Так будет лучше всего — этот умишко нуждается в подхлестывании. Я ее провожаю. У дверей Кати переходит к излиянию чувств: чмок в. правую щеку, чмок в левую. Боюсь, что это ей не труднее, чем почтовой служащей поставить штемпель, и едва она повертывается ко мне спиной, как я вытираю щеку. Я возвращаюсь в “первозданный хаос” совсем согнувшись. Я уже не стою прямо и совершенно вертикально, как мои костыли. Если говорить откровенно, то кто же из нас двоих… кто кого расшевелил?
13
Настал черед Паскаля.
На этот раз у меня не было такой свободы действий, как с Люком, Сержем или Кати. Со времен “Жан-Жака Руссо” он в отличие от многих других товарищей моего брата никогда не бывал у нас в доме. Он был облечен саном, который делал его особу “священной”, окружал барьером обязательств, держал людей на расстоянии. Чтобы подцепить его на крючок, мне пришлось маневрировать три недели и нанести ему четыре визита кряду.
Когда я в первый раз вырвалась на улицу Пиренеев, — Беллорже жил там неподалеку от церкви Шаронн, — он совещался с десятком молодых людей. Он вышел, оставив дверь приоткрытой, что позволило мне разглядеть письменный стол, какие бывают в конторах дельцов, над ним — простое деревянное распятие, а вокруг — плетеные кресла. Торопящийся и явно смущенный Паскаль извинился, что не может меня сейчас принять, и без обиняков спросил о цели моего визита.

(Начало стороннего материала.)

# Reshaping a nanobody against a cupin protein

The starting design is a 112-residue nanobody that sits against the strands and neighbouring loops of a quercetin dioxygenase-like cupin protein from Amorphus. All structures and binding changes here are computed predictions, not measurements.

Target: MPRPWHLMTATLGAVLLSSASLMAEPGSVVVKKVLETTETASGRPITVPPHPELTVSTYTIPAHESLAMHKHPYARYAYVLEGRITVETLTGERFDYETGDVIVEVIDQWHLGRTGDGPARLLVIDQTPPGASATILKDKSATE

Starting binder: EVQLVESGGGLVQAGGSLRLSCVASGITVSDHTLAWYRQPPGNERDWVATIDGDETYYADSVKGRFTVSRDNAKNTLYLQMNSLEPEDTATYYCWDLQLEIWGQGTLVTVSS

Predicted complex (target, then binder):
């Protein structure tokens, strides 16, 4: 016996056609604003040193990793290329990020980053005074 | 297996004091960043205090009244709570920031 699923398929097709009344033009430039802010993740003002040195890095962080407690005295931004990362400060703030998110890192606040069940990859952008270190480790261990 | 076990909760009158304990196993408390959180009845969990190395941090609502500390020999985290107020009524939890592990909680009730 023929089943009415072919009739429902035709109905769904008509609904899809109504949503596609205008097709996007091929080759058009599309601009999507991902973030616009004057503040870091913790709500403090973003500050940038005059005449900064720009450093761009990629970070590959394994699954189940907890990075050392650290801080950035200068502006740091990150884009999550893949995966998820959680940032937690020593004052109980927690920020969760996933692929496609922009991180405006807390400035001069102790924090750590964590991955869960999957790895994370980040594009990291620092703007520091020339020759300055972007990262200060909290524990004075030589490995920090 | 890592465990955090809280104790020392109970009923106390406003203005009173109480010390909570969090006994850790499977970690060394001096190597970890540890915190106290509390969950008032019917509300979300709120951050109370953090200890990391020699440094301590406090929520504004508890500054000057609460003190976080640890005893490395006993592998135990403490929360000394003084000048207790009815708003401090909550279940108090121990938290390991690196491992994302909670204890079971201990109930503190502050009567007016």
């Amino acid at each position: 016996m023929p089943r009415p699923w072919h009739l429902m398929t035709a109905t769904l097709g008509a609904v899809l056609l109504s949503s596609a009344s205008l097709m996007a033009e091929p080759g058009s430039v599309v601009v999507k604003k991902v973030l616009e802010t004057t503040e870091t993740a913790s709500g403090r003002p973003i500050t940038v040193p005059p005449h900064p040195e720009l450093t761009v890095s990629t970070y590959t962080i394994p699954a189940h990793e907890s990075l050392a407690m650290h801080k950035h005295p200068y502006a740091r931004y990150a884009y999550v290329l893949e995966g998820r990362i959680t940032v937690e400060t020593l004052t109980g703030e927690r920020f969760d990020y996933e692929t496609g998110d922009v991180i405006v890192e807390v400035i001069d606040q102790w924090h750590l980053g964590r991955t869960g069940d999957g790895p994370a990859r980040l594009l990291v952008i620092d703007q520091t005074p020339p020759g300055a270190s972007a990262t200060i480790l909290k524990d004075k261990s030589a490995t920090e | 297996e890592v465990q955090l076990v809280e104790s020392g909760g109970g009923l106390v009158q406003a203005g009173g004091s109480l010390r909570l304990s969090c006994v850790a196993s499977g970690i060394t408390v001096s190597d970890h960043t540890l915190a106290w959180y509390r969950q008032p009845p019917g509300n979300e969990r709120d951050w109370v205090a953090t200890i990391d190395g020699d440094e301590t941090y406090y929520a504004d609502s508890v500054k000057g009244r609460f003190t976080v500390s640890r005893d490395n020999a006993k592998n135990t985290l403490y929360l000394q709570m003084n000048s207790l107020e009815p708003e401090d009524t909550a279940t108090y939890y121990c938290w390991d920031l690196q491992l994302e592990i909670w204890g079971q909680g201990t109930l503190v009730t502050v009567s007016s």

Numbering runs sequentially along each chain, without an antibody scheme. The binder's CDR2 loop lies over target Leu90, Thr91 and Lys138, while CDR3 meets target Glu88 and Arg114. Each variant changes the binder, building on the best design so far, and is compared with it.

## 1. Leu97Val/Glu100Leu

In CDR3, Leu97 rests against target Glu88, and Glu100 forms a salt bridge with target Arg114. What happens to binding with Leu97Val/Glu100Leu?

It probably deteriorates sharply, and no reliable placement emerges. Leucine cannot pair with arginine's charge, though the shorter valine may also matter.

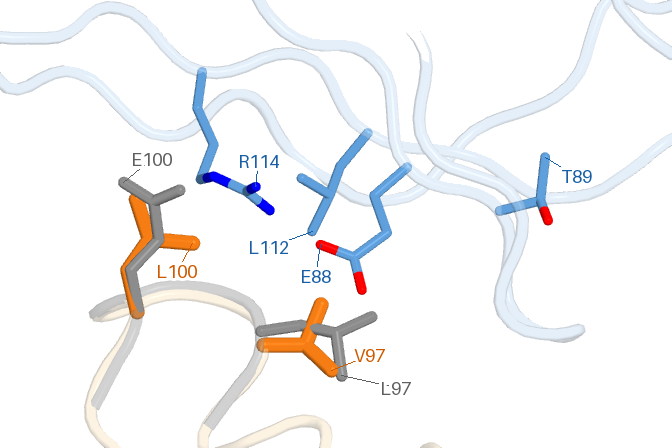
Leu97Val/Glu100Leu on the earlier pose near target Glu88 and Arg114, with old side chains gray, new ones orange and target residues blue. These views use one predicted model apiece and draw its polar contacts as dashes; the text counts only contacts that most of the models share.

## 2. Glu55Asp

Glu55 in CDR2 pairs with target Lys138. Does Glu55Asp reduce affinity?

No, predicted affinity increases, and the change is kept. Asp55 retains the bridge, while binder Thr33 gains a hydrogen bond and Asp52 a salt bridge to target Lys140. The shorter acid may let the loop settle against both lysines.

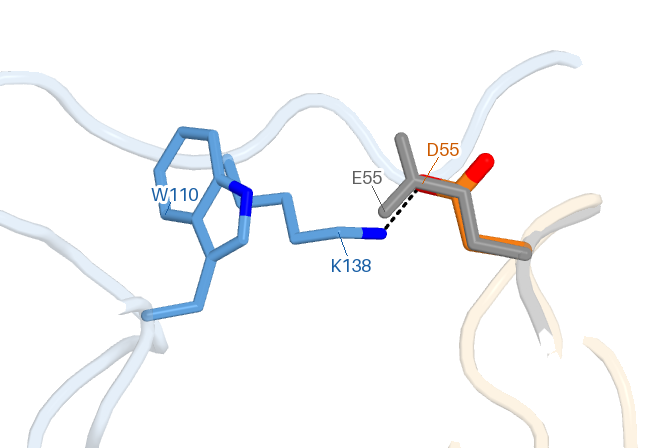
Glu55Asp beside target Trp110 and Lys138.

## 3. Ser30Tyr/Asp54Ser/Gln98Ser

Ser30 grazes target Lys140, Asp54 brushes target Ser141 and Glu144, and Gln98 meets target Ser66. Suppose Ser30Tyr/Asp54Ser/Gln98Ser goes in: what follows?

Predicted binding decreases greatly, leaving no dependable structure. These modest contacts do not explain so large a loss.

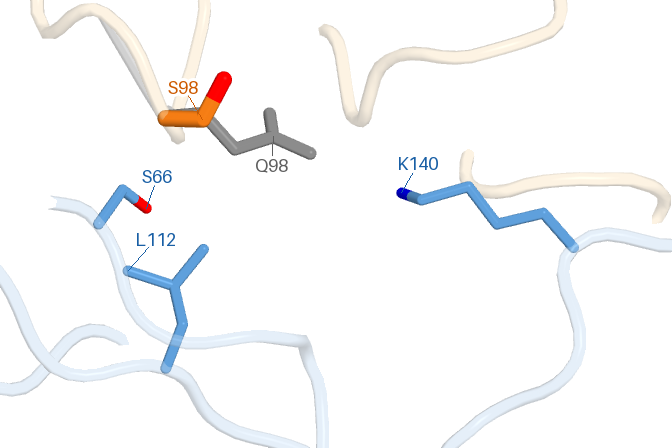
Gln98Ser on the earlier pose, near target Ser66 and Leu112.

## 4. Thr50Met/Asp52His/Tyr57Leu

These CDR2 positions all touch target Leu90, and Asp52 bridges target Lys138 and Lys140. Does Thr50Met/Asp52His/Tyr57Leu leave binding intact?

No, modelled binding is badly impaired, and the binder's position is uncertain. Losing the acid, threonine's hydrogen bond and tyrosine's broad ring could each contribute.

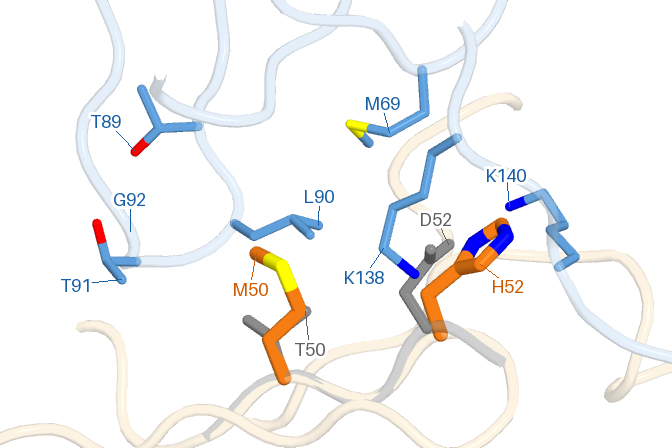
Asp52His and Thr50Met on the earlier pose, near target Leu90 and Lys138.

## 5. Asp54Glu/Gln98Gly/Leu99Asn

Не могла же я ответить ему напрямик, что этой целью в некотором роде является он сам. Излишняя поспешность ни к чему хорошему не приведет. Не располагая достаточным временем и считая, что лучше уж сойти за надоеду, нежели за сумасбродку, я рассказала ему вкратце о Нуйи, Клоде, взаимной помощи, об ОВП… Паскаля, казалось, это позабавило. И, быть может, успокоило. А также несколько разочаровало.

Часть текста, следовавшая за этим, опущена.